Habit near Needilup Road, east of Pingrup

Acacia chamaeleon is a species of flowering plant in the family Fabaceae and is endemic to the south-west of Western Australia. It is an openly crowned, sparingly-branched, glabrous shrub with narrowly linear to thread-like or lance-shaped phyllodes with the narrower end towards the base, spherical heads of more or less golden yellow flowers, and linear, firmly papery to thinly leathery pods.

==Description==
Acacia chamaeleon is an openly crowned shrub that typically grows to a height of up to 2–3 m. It is single-stemmed or sparingly branched near ground level. The phyllodes are variable in shape and size, mostly narrowly linear to thread-like, or lance-shaped to narrowly lance-shaped with the narrower end towards the base 60–210 mm long and 2–5 mm wide. The flowers are borne a spherical heads in four to seven racemes 10–42 mm long, on peduncles mostly 4–6 mm long. Each head is 5.5–7 mm in diameter with 23 to 37 more or less golden yellow flowers. Flowering occurs throughout the year with peaks in May and December, and the pods are linear, firmly papery to thinly leathery, scarcely constricted between the seeds, up to 100 mm long and 4–5 mm wide. The seeds are oblong to elliptic, 4–5 mm long with a club-shaped aril.

==Taxonomy==
Acacia chamaeleon was first formally described in 1995 by Bruce Maslin in the journal Nuytsia from specimens he collected about 8 km north of Ongerup in 1971. The specific epithet (chamaeleon) means 'a lizard' that is changeable in its colour, referring to the phyllodes "which are very variable in shape and size".
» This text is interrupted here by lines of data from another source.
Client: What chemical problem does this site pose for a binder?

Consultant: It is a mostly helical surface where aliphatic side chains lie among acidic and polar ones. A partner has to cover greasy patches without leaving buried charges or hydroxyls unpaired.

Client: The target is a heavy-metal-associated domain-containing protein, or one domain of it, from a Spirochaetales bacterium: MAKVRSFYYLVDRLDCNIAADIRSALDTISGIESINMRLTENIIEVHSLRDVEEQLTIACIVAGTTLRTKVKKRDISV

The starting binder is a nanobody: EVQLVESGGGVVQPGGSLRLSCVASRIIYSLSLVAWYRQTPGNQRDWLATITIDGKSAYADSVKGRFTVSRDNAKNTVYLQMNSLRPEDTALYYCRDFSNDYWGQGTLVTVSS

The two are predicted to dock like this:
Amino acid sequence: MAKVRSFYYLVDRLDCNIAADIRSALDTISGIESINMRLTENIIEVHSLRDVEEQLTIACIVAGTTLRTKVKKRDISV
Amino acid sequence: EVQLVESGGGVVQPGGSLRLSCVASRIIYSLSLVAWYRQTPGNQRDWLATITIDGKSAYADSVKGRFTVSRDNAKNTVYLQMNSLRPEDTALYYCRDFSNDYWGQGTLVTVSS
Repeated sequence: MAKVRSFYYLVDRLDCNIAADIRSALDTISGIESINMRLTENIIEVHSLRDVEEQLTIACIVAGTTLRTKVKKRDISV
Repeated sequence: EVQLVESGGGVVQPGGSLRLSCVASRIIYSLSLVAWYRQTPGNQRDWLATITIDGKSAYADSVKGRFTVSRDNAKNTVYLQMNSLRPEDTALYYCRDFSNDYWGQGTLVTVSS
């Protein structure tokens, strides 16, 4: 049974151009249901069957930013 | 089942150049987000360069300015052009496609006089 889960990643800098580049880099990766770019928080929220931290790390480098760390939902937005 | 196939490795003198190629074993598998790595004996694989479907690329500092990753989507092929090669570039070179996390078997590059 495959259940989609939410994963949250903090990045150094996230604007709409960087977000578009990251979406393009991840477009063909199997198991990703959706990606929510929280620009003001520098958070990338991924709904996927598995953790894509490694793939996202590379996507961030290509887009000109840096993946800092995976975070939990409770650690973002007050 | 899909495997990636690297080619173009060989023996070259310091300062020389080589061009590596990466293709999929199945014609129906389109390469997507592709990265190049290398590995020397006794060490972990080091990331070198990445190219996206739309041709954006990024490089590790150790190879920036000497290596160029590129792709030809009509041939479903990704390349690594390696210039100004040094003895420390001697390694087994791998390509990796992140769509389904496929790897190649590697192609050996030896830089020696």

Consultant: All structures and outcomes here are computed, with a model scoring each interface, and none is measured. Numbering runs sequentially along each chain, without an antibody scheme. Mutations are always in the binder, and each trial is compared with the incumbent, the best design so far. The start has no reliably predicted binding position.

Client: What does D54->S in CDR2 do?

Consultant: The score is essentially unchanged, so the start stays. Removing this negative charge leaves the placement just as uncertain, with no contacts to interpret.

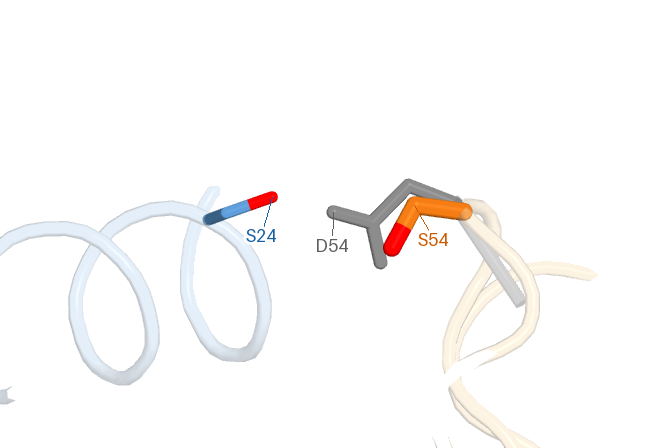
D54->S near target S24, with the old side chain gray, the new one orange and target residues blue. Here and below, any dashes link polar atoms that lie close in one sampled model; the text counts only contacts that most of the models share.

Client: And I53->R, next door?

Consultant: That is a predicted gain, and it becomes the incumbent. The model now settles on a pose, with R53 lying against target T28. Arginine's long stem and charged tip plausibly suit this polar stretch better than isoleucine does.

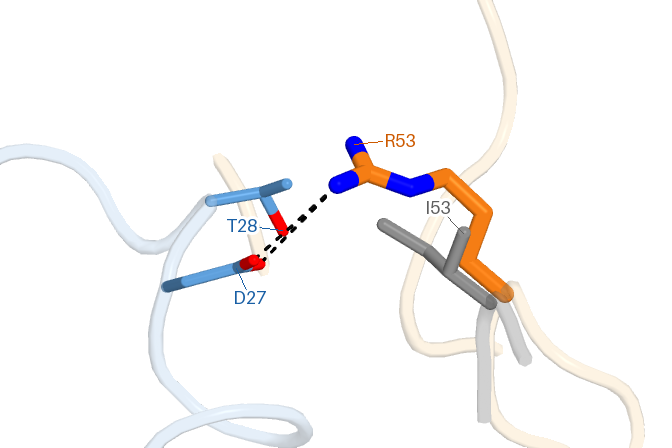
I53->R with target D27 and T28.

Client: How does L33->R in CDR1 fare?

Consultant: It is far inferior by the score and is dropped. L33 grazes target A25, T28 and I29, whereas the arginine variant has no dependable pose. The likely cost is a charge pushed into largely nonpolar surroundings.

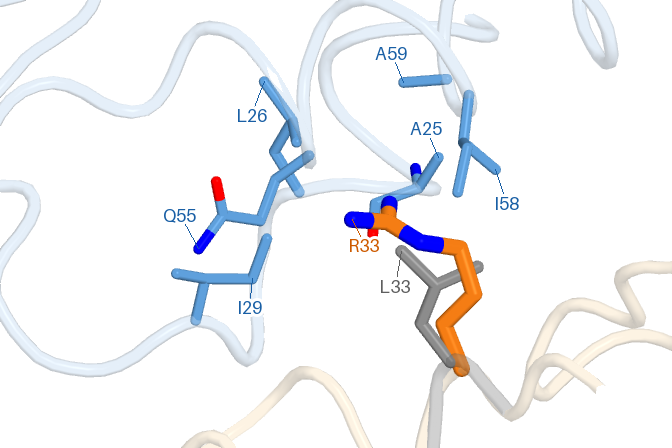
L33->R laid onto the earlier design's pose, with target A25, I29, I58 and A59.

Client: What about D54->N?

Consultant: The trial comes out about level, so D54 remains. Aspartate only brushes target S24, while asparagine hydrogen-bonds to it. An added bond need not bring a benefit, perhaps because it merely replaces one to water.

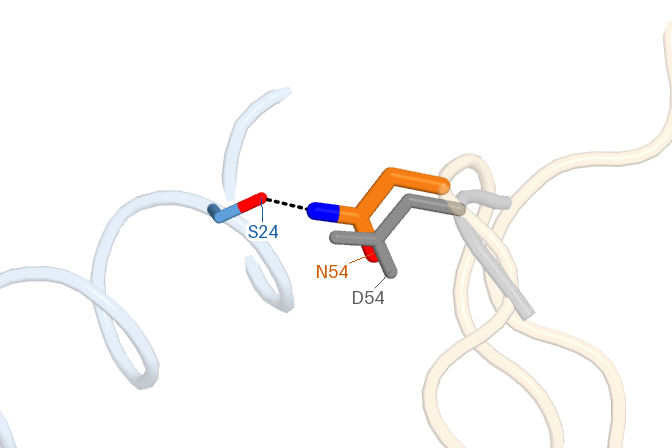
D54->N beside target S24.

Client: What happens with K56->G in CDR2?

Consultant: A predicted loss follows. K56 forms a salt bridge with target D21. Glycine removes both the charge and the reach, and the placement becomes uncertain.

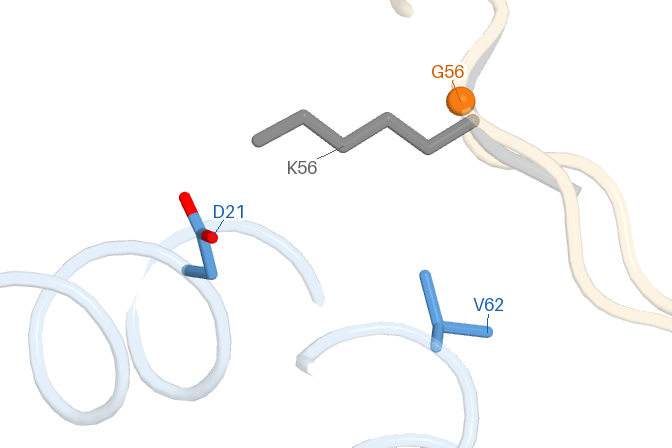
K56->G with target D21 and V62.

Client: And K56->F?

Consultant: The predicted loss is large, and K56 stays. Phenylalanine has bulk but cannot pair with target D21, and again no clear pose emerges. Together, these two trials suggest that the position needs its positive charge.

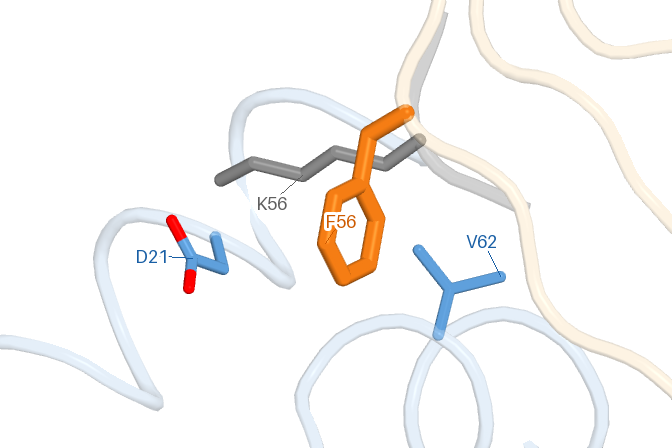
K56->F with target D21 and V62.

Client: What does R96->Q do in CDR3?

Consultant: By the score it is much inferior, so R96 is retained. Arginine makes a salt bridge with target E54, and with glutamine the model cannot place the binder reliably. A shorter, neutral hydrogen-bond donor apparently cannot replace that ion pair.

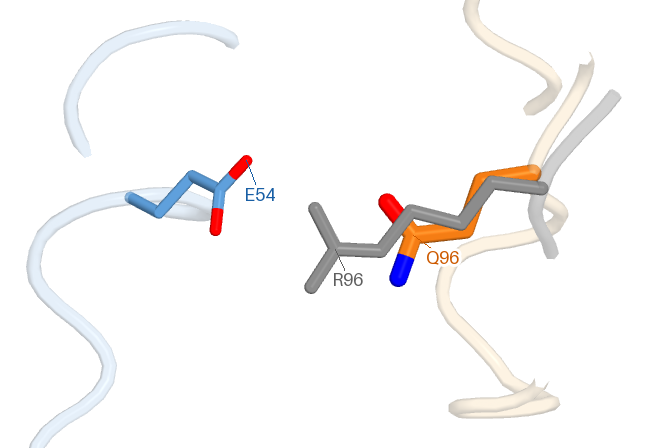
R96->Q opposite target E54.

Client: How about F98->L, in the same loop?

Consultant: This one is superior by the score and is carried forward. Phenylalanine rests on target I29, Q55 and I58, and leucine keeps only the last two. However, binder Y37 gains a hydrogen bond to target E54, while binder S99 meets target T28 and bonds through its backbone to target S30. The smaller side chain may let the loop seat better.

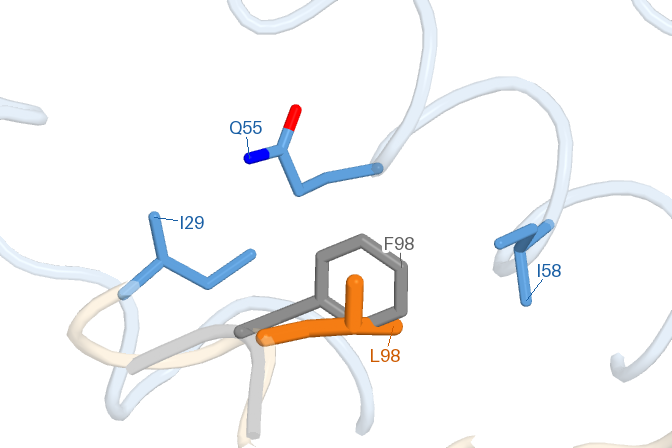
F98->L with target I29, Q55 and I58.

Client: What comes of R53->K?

==Distribution and habitat==
This species of wattle is found in clay or loam in shrubland on undulating plains, flats and rises in the Avon Wheatbelt, Esperance Plains and Mallee bioregions of south-western Western Australia.

==Conservation status==
Acacia chamaeleon is listed as 'Not threatened' by the Government of Western Australia Department of Biodiversity, Conservation and Attractions.